One of the highlights of CAIR 2016 was Data Mining to Identify Grading Practices, a splendid presentation by Kelly Wahl and Nida Rinthapol of UCLA. But besides the quality of the slides, the eloquence of the speakers, and the application of machine learning, I confess I was most intrigued by SPSS, the statistical software. What I felt was excitement–not so much excitement at learning a new tool, but the thrill of a challenge: what they’re doing in SPSS, I was determined to replicate in R. And if Twitter and #rstats are at all representative of the R community, I wager most useRs would have felt something similar. Petty? Probably. Insecure? Perhaps. But come hell or high water, anything SPSS can do, R can do better.

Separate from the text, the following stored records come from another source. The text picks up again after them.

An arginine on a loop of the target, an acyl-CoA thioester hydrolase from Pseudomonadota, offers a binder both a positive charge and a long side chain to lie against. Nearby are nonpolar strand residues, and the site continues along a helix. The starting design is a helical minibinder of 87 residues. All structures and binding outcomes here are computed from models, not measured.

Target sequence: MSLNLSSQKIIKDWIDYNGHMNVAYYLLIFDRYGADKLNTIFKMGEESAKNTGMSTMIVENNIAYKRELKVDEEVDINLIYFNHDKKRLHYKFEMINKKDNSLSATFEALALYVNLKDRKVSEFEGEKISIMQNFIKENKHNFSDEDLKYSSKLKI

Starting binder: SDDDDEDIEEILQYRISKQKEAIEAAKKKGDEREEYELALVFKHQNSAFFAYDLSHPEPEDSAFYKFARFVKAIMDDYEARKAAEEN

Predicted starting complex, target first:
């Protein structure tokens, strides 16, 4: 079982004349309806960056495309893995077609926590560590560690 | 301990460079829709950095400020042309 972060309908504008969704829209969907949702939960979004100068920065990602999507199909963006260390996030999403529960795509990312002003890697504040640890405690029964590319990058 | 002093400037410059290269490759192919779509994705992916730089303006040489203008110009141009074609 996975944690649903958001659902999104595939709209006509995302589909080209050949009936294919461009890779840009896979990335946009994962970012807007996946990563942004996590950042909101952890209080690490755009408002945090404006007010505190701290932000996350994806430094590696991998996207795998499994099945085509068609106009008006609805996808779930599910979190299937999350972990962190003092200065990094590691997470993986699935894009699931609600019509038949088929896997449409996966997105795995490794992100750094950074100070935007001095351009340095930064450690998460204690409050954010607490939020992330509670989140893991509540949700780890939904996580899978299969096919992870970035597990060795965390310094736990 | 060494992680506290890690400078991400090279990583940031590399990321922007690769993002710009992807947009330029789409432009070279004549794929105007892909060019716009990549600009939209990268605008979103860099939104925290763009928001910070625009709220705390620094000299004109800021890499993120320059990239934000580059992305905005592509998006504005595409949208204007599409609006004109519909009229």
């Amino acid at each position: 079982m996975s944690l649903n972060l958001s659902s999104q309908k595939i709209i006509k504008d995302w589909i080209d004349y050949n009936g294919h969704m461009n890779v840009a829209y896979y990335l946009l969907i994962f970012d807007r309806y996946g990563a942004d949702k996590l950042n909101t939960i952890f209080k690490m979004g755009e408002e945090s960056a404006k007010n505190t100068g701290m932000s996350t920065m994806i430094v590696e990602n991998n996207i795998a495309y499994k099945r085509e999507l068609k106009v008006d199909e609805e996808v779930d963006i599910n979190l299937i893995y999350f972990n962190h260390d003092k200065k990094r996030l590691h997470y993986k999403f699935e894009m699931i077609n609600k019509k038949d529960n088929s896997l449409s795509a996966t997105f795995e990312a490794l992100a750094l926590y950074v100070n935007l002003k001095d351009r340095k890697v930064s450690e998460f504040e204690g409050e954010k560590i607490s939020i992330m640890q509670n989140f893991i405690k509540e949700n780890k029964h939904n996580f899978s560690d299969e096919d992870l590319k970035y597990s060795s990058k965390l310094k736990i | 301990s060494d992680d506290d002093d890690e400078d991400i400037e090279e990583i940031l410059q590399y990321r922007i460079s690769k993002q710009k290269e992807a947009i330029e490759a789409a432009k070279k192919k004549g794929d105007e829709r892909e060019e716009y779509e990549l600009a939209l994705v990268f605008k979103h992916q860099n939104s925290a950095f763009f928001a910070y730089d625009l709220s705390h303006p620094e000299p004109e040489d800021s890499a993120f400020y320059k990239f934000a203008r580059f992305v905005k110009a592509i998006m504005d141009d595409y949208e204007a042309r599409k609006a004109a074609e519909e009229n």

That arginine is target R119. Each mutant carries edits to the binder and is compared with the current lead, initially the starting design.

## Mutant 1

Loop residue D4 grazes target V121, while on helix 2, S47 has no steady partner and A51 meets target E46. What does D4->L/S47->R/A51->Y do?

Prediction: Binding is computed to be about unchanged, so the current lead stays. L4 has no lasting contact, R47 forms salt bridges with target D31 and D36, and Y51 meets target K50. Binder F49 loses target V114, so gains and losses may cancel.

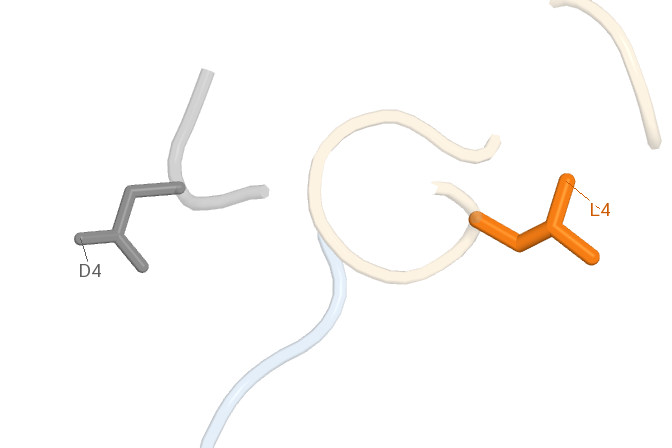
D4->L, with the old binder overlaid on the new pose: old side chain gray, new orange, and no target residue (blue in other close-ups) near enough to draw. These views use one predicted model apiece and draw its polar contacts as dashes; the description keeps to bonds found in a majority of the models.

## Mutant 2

No, I don’t actually believe that. In all seriousness, this was just a practice exercise and a half-decent excuse for a blog. Happily, I learned some new things along the way, such as dplyr’s helpful helper functions vars(), and funs(). Both expanded my understanding of the #tidyverse and helped abstract my thinking across columns.

In short, we started with a data frame where each row was a student id, term, course, section, and grade. The goal was to reshape the idea into percentiles of each grade earned for each section. If you’d like to follow along and explore on your own, Kelly and Nida very helpfully published the sample data available through the url below.

Script:

library(tidyverse)
library(haven)

url <- "http://www.kellywahl.com/CAIR2016/Course_Offering_Enrollments_with_Grades_CAIR.sav"
destfile <- "cair2016_kmeans.sav"
if (!file.exists(destfile)) {
  download.file(url, destfile)
}
cair_data <- read_sav("cair2016_kmeans.sav")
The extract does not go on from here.